The song focuses on an outsider’s view looking in instead of the introspective nature of his earlier work. In an interview, Ward cited this as an artistic choice through which he wanted to tell stories to his audience. Ward attributes this shift in style to a desire to make his music more cinematic in order to embody experiences, which he says has garnered a warm reception.
“When I first started, I would always get comparisons like ‘oh you sound like this, oh you sound like this.’ But with my recent stuff people are saying ‘you’re finding you’re voice; you sound like Nick Ward,’” he said.
Those coming out to see Ward will have no problem connecting with the sharp and open-minded musician.
Next up is K.Flay, a twenty-something Stanford alumna and on-the-rise musician. A song from her upcoming mixtape, “West Coast,” is making its way onto the ABC Family show Pretty Little Liars. The show has a penchant for picking up hip, fresh sounds that appeal to young people, from Lady Gaga minutes before her pre-astronomic rise to international fame, to Icona Pop. If a show wants to keep young audiences entranced, it’s gotta give them a savory pop soundtrack.
“Fvcking Crazy,” is the track picked up from her upcoming mixtape. With its crunching backbeat and eerie pindrop notes in the chorus, it sounds like it could be the music to some dark industrial club. It lurches forward with staccato beats, when the chorus introduces an unapologetic self-indulgence that borders on solipsism. “If you wanna be my baby get ready for some bullshit cuz I’m like fucking crazy-fucking crazy.”

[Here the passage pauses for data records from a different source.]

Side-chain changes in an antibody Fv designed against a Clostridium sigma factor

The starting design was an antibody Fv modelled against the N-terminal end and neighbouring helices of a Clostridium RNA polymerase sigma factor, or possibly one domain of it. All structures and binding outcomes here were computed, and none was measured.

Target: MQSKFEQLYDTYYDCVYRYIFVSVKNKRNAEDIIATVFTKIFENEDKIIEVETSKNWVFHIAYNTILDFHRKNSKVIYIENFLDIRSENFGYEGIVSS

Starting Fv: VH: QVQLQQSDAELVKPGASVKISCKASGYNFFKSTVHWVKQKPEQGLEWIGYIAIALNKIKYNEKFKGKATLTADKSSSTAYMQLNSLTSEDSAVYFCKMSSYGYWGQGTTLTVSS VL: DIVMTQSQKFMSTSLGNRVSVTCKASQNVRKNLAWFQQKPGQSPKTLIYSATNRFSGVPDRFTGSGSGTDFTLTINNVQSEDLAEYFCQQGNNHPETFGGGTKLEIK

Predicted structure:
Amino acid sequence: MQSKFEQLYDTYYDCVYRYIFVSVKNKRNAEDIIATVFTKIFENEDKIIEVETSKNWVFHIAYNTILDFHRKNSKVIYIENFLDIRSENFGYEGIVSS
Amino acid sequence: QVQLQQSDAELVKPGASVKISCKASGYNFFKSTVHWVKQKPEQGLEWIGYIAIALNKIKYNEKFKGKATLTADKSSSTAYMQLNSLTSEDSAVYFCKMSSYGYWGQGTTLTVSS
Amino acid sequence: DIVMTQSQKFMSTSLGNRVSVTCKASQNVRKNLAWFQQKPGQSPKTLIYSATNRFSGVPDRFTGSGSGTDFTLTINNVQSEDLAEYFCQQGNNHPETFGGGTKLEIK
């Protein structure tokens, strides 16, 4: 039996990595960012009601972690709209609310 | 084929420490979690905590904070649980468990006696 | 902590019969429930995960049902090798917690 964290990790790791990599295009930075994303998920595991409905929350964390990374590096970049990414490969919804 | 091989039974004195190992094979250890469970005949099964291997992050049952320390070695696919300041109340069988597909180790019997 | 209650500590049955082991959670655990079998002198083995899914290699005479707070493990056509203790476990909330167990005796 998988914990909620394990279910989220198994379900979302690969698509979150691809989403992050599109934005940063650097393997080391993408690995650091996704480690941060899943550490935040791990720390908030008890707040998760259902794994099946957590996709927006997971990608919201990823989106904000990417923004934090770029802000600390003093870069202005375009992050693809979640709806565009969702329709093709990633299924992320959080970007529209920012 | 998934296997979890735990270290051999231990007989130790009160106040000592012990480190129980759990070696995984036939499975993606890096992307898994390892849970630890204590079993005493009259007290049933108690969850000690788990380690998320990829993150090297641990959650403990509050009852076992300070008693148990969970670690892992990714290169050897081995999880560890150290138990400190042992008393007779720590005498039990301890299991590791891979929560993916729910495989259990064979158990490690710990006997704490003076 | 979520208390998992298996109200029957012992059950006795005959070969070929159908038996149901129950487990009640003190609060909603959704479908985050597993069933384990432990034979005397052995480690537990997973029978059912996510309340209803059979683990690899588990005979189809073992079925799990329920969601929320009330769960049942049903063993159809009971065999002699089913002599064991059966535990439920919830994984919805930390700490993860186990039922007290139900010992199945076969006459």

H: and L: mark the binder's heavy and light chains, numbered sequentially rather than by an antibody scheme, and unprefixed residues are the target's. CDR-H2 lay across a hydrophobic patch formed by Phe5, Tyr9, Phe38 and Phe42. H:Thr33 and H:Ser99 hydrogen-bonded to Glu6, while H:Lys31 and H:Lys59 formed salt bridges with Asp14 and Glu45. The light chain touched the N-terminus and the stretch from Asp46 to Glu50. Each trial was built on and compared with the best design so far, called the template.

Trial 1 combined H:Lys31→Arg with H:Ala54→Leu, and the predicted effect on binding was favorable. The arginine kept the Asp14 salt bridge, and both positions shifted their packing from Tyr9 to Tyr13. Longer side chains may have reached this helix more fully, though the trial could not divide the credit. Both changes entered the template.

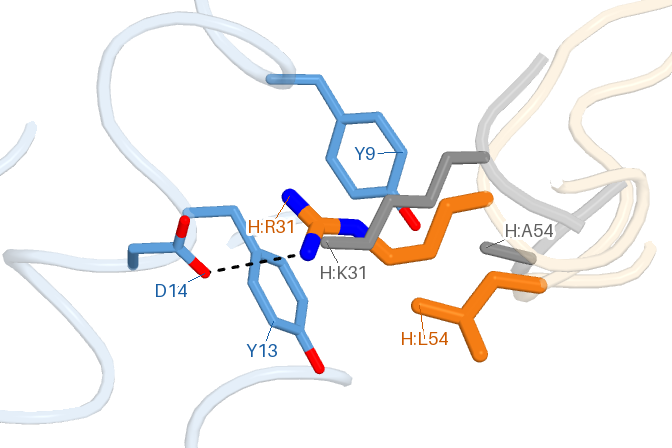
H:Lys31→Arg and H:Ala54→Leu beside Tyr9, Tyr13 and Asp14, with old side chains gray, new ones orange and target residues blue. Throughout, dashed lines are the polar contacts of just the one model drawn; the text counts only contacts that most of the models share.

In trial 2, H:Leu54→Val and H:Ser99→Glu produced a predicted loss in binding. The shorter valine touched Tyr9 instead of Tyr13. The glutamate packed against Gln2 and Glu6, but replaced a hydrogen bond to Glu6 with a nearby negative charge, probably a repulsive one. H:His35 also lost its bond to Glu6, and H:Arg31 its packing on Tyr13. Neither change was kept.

Within this personal focus lies the track’s deeply introspective nature. Featuring raps from Eligh and Grieves, these rappers shred the beat with quick-fire lines like “my mind is a dangerous vine to find yourself intertwined with” that sizzle with bounce and syntactical dexterity. It’s a welcome and interesting foil to K.Flay’s own rap, where she employs a pithy and self-knowing sass that drawls out into a taunt—to herself and to others.
“My friends say the reason I’m alone is that I’m a b-a-a-a-d girl, got a knife in my arm, a disguise in my bones, guess I better deal with th-a-a-a-t first.”

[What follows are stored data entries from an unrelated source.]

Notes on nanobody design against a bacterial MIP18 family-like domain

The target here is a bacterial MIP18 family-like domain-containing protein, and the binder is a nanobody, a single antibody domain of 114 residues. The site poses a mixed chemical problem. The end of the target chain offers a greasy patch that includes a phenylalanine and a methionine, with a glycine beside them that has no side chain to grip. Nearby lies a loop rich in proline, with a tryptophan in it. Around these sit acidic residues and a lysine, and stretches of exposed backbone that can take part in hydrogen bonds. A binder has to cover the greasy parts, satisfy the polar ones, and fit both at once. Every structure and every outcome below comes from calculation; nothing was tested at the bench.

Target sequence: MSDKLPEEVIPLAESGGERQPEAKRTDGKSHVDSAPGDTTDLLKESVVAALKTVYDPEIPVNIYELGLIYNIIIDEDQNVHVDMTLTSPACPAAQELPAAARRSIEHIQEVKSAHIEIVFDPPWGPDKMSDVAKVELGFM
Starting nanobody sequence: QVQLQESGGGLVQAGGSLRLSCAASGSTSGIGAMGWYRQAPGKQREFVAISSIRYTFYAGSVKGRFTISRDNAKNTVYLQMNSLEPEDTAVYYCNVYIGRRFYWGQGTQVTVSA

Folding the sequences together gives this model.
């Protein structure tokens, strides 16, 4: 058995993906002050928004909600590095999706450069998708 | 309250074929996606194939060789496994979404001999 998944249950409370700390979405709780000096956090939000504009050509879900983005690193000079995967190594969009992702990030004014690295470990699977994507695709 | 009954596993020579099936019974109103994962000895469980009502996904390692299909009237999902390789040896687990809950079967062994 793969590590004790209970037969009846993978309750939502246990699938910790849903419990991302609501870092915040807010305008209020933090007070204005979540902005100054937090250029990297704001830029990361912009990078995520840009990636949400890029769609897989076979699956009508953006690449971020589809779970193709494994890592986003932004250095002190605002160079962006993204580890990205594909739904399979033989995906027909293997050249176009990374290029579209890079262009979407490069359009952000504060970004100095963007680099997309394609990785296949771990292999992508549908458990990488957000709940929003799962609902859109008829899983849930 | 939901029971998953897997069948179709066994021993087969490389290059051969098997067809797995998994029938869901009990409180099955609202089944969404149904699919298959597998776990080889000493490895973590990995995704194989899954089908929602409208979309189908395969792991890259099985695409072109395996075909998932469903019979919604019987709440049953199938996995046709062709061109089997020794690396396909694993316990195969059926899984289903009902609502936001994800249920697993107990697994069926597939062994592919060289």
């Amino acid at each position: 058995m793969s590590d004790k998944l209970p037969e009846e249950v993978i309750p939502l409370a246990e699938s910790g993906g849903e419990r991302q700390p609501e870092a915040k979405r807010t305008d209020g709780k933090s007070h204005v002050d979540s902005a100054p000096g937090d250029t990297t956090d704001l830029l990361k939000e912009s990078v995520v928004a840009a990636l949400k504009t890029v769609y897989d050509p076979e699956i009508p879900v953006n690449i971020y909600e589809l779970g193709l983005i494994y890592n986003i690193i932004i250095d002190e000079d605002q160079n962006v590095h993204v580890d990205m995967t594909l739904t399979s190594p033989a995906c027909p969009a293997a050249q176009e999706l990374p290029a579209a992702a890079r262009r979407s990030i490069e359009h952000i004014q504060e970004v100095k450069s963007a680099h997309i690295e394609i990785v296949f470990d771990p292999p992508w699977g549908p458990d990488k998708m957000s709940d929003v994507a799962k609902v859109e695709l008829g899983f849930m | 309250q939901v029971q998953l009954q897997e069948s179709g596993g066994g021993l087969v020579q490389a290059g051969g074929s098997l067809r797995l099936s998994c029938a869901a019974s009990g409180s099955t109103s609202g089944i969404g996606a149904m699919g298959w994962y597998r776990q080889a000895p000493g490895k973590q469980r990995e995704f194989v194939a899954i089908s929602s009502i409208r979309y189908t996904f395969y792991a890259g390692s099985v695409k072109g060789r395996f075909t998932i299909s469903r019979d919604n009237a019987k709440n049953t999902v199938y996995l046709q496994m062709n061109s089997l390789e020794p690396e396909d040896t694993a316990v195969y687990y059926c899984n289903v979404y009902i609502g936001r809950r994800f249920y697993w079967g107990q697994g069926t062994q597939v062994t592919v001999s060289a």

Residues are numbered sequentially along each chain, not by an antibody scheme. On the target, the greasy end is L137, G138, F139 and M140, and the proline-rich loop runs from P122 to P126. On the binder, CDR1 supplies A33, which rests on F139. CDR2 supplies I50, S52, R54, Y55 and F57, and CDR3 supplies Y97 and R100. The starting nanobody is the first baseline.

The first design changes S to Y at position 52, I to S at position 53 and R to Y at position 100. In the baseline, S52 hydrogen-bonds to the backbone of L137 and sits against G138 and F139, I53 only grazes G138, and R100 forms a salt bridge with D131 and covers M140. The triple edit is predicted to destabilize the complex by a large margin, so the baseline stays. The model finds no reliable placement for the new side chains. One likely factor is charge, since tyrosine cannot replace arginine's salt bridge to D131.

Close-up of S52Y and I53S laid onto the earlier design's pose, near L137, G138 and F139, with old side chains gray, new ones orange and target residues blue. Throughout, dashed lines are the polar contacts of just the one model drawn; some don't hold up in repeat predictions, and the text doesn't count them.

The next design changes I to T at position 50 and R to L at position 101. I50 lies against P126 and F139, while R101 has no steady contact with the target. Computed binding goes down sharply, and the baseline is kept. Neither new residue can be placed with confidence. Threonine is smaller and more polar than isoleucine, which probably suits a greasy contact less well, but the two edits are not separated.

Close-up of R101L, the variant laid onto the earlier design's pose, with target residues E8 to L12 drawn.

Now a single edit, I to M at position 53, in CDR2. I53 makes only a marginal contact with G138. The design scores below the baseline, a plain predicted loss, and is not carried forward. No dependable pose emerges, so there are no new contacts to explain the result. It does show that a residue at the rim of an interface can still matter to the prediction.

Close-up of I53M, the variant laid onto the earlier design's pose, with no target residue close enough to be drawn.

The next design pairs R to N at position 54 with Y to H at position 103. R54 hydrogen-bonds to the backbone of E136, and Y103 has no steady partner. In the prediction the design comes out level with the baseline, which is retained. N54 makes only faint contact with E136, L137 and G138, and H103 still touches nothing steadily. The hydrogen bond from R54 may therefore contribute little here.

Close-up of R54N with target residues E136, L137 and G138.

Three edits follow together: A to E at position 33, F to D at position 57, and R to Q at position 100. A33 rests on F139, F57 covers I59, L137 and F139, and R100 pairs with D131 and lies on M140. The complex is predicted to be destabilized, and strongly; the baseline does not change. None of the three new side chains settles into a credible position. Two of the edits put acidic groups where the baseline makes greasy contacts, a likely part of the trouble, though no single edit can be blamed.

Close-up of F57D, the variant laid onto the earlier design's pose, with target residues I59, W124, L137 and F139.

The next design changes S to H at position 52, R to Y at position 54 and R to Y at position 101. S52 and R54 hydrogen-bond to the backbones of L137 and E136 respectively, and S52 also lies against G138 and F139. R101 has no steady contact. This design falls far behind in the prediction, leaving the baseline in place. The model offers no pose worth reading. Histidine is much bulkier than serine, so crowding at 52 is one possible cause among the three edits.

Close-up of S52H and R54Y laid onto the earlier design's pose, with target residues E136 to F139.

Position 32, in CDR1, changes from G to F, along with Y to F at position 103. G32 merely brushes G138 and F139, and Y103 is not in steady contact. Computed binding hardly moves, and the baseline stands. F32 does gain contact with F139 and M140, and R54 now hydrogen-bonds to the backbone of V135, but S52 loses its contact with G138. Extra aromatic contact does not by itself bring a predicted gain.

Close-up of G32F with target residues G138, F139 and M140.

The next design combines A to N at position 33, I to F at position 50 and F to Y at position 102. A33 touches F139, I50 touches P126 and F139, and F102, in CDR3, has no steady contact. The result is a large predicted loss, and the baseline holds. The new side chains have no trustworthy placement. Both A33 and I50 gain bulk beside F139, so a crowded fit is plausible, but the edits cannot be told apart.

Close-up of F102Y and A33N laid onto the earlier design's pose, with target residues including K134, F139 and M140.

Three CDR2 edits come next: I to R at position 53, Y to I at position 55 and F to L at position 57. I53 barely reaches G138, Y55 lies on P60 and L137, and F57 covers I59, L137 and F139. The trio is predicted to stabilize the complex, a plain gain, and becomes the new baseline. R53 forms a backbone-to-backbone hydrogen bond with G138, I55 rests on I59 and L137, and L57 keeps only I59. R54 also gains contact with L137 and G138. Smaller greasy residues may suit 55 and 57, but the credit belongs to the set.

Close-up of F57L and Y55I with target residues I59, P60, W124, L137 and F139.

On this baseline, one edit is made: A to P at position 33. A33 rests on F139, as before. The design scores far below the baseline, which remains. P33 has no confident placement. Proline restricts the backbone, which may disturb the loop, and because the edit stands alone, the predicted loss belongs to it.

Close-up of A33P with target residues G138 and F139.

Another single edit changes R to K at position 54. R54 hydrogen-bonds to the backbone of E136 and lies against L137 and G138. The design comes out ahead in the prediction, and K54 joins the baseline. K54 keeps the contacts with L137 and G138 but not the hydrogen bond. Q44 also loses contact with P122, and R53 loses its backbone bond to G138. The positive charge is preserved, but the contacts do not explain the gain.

On her “Eyes Shut” EP, K.Flay’s shows off her ability to mix goofy easiness with sinfully stark honesty. The track has the classic “dun dun dun dun” suspense note of Psycho played by piano in the background. Meanwhile, Flaherty spits about bacon and eggs for breakfast and her mom’s encouragement—undercutting her lines expressing life-threatening anxiety with jokes about domesticity and tranquility. Just after mentioning hot dogs on poppy seed buns, Flay goes in:
“Frightened cuz I gotta a lot of people kinda know me and I’m swaggin like an asshole workin’ like a zombie see a heard a bunch of jokes but I couldn’t find them funny and now I’m hanging by the thread of an untied bungee,” all within a ten second frame, finishing off with “Real sunny, well, I’m kinda like the opposite of that I’m always good but it’d be nice to have the option to be bad.” K.Flay delivers Jack Torrance frenzy from The Shining, crazy smile and all.
Not to say that K.Flay is crazy. The crescendos of introspection and mortality just show what a multi-layered musician and person she is. K.Flay commits to her music to give up all she’s got, and if that includes the manic personality running underneath her brilliant sense of humor that leads her to do artistic choices like calling herself “fvcking crazy” and titling tracks “We Hate Everyone,” more power to her.
Catch both these emcees this Friday at Gardner, February 22.